THURSDAY, May 11, 2023 (HealthDay News) — Sexual minority adults who identify as bisexual or “something else” have a significantly higher prevalence of chronic pain than gay/lesbian or straight adults, according to a study published online March 30 in PAIN.
Anna Zajacova, Ph.D., from the University of Western Ontario in London, Canada, and colleagues assessed chronic pain prevalence among sexual minority U.S. adults who self-identify as gay/lesbian, bisexual, or “something else.” The analysis included adults (aged 18 to 64 years) with general chronic pain (134,266 patients) or chronic pain in three or more sites (95,675 patients).
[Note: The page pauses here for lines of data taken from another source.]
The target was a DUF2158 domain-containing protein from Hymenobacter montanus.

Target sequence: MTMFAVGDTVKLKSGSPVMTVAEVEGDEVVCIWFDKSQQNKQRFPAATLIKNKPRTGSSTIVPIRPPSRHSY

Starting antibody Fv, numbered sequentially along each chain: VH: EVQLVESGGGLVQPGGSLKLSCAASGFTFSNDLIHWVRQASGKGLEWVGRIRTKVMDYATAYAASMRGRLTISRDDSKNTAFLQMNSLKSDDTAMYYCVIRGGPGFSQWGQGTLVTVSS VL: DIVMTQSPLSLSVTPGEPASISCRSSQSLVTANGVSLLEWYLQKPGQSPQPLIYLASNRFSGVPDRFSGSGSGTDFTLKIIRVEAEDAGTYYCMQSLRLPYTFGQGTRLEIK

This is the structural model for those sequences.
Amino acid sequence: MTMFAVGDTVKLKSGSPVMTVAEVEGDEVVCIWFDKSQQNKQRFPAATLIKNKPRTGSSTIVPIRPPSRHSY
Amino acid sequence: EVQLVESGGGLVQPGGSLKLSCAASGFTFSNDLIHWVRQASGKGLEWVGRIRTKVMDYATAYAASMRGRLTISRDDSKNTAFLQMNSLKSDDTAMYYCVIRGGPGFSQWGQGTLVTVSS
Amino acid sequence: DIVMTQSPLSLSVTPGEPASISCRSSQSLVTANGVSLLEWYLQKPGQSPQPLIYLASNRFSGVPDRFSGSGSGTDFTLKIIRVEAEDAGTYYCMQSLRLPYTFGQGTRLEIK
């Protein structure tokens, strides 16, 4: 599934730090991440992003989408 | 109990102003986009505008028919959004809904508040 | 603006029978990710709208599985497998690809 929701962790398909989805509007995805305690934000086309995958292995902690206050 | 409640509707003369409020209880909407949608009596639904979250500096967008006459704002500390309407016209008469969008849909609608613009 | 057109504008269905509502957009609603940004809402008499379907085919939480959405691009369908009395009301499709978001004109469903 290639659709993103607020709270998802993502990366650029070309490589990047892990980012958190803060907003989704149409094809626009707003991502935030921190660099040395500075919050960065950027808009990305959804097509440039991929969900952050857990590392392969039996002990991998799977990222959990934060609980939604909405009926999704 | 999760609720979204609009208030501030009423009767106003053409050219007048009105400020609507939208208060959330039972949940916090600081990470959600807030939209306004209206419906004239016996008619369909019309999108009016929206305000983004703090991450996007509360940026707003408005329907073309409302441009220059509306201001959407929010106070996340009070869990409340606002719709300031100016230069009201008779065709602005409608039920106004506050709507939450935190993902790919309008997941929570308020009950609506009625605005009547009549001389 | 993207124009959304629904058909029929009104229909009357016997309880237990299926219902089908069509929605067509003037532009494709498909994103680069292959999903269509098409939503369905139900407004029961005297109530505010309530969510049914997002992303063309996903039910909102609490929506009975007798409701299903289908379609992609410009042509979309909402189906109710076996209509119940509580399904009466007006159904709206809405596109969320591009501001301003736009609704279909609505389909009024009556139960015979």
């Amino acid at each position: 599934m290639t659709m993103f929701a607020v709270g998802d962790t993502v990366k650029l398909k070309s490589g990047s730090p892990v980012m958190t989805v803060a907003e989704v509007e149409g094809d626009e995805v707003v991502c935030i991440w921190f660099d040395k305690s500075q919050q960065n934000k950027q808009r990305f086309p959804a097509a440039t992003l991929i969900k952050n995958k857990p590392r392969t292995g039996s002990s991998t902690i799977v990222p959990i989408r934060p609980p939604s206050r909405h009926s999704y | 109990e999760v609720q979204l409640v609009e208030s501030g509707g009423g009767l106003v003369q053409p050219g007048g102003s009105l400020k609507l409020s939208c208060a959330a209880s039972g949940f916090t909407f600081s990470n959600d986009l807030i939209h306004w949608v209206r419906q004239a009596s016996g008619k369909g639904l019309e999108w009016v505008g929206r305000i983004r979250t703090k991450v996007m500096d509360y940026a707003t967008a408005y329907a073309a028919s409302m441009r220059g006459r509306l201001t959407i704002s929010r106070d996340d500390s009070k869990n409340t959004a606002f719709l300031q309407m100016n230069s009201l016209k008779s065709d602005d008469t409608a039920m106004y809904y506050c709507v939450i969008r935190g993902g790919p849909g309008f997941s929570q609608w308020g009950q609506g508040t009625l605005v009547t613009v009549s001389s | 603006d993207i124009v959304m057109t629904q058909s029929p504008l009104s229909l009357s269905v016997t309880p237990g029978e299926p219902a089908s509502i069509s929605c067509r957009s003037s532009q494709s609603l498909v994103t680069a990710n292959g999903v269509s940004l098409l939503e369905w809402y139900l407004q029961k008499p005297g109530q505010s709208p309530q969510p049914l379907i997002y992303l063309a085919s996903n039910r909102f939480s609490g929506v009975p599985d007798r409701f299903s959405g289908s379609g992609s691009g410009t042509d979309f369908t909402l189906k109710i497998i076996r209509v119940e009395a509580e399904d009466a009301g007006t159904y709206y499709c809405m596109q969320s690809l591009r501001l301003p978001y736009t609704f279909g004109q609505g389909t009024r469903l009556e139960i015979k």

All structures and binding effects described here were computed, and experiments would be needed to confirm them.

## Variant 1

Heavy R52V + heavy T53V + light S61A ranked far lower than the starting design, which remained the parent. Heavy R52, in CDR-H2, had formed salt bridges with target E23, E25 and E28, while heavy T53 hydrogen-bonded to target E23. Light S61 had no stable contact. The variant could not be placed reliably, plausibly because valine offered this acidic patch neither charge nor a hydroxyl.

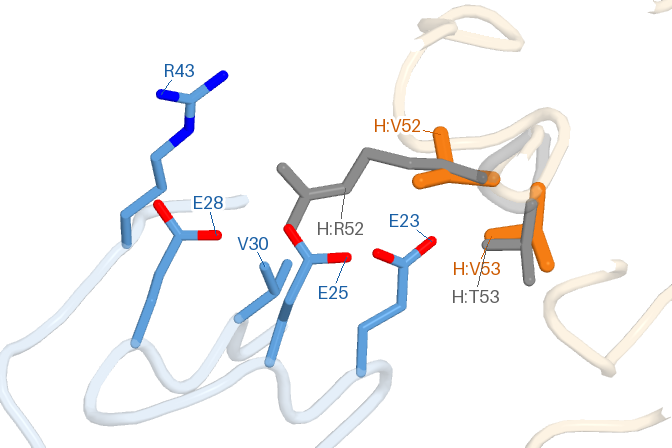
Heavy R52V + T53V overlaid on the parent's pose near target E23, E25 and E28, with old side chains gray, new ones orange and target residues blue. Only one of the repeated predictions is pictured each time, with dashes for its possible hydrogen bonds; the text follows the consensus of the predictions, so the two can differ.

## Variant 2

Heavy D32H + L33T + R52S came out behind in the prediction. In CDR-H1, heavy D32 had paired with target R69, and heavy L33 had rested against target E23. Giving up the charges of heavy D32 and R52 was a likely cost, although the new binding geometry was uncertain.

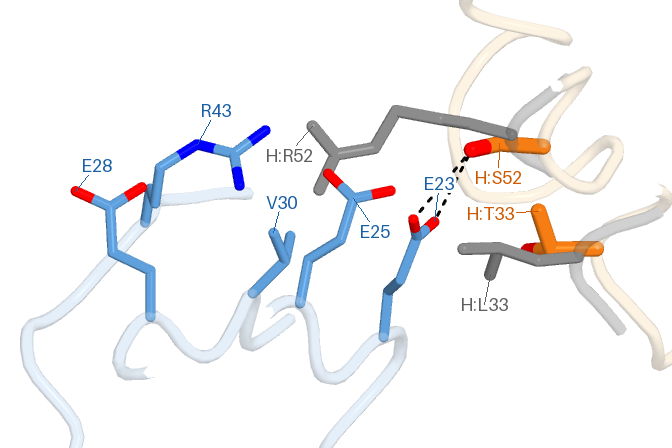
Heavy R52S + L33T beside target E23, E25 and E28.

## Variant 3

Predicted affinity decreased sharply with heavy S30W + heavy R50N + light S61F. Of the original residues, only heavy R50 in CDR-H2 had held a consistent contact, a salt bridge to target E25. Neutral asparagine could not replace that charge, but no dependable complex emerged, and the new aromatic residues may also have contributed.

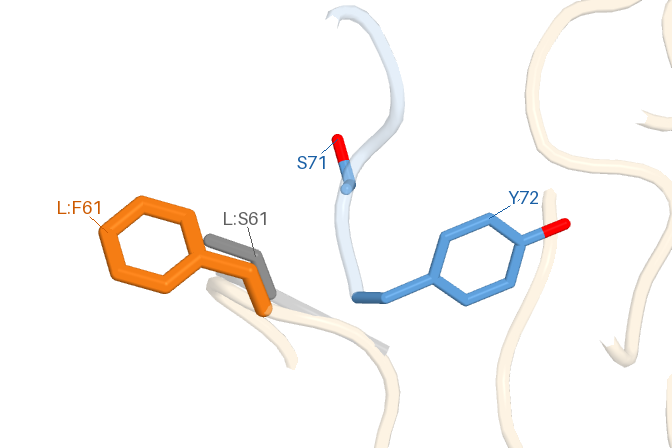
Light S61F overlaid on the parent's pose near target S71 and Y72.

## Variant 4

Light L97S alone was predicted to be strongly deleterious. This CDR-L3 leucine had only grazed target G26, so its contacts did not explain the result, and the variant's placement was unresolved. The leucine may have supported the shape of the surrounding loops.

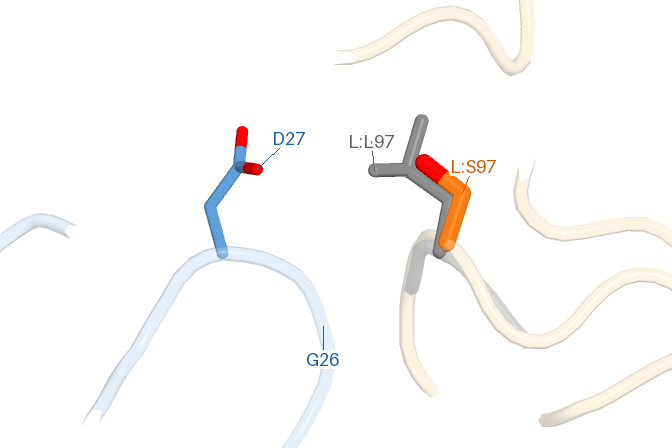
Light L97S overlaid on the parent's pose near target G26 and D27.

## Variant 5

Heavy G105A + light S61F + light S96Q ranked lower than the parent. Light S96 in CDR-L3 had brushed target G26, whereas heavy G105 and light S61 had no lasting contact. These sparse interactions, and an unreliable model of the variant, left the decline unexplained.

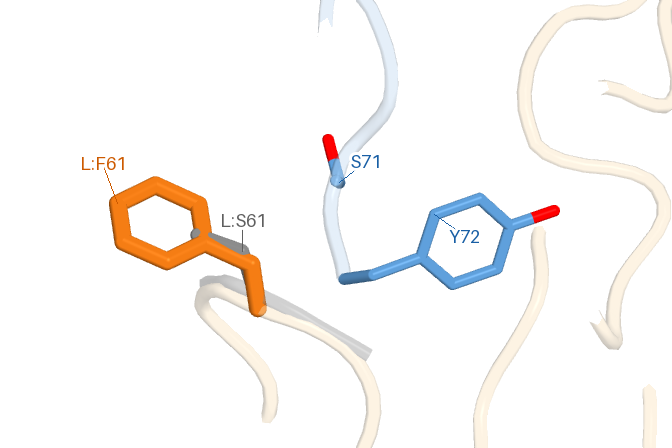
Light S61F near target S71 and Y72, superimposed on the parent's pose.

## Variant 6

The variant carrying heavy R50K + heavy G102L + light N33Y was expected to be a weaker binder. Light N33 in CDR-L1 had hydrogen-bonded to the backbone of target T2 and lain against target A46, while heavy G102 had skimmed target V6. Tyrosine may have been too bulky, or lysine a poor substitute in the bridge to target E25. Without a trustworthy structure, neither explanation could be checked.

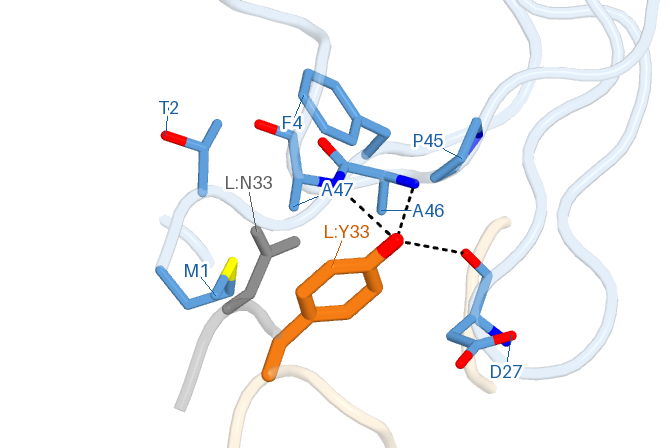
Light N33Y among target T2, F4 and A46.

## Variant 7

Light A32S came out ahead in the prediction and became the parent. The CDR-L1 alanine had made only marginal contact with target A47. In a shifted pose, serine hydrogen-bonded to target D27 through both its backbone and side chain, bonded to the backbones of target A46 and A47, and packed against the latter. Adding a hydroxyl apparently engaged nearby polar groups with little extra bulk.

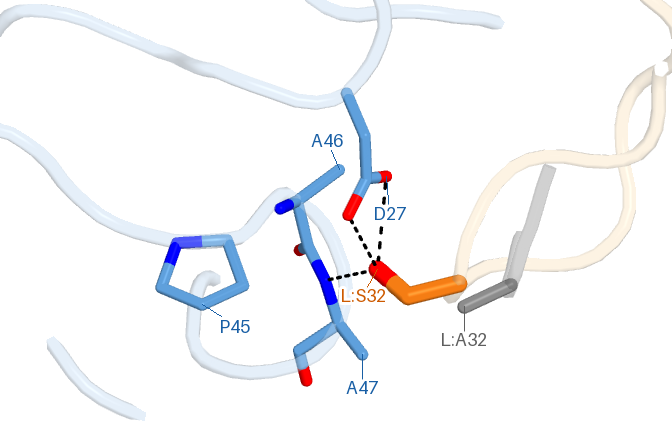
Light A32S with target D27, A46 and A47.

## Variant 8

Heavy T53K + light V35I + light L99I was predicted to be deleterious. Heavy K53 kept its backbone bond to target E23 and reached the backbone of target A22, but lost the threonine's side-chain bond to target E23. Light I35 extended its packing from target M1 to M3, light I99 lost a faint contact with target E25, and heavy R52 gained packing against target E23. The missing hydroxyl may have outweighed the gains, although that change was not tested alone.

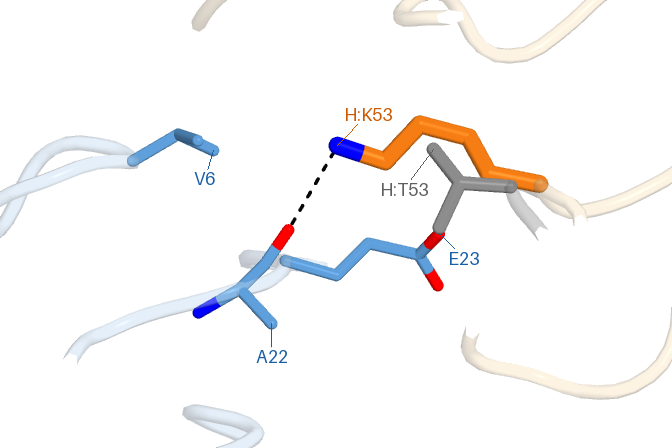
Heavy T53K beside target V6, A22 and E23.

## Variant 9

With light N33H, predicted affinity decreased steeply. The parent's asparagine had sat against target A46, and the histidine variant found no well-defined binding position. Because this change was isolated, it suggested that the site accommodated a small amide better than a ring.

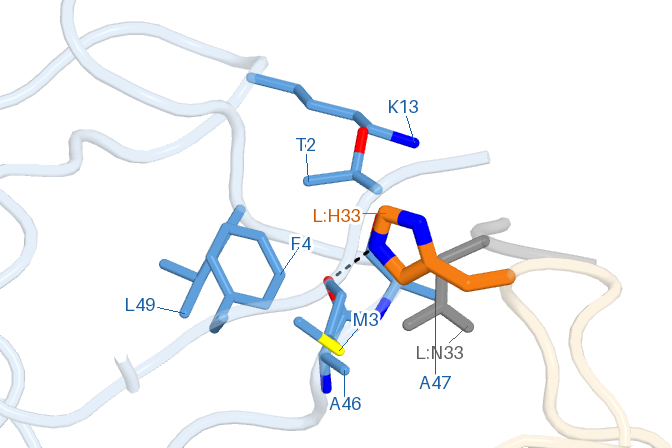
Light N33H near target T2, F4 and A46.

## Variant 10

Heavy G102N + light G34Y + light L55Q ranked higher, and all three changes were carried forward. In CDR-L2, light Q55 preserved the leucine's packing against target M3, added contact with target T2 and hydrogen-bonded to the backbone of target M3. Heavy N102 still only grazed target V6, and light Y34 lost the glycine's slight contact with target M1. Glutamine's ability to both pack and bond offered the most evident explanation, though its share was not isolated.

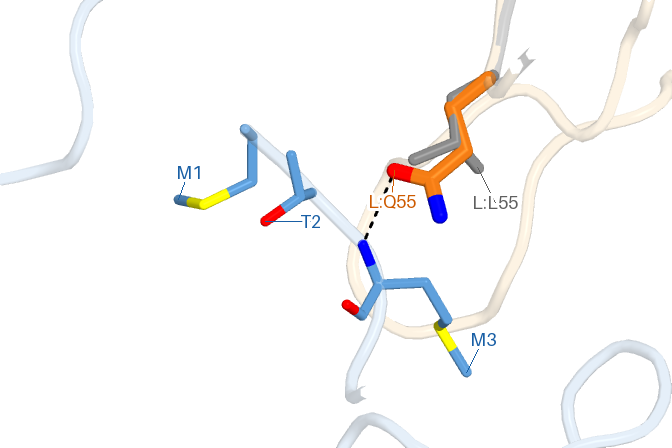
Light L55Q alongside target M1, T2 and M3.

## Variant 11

The researchers found that Americans who self-identify as bisexual or “something else” have the highest general chronic pain prevalence (23.7 and 27.0 percent, respectively) versus 21.7 percent among gay/lesbian adults and 17.2 percent among straight adults. Disparities are even larger for people with pain in three or more sites, with age-adjusted prevalence more than twice as high among adults who self-identify as bisexual or “something else” and 50 percent higher among gay/lesbian versus straight adults. Socioeconomic status and health care variables explained only a modest proportion of these disparities, while psychological distress was the most salient correlate with disparities.
“Findings thus indicate that even in an era of meaningful social and political advances, sexual minority American adults have significantly more chronic pain than their straight counterparts,” the authors write.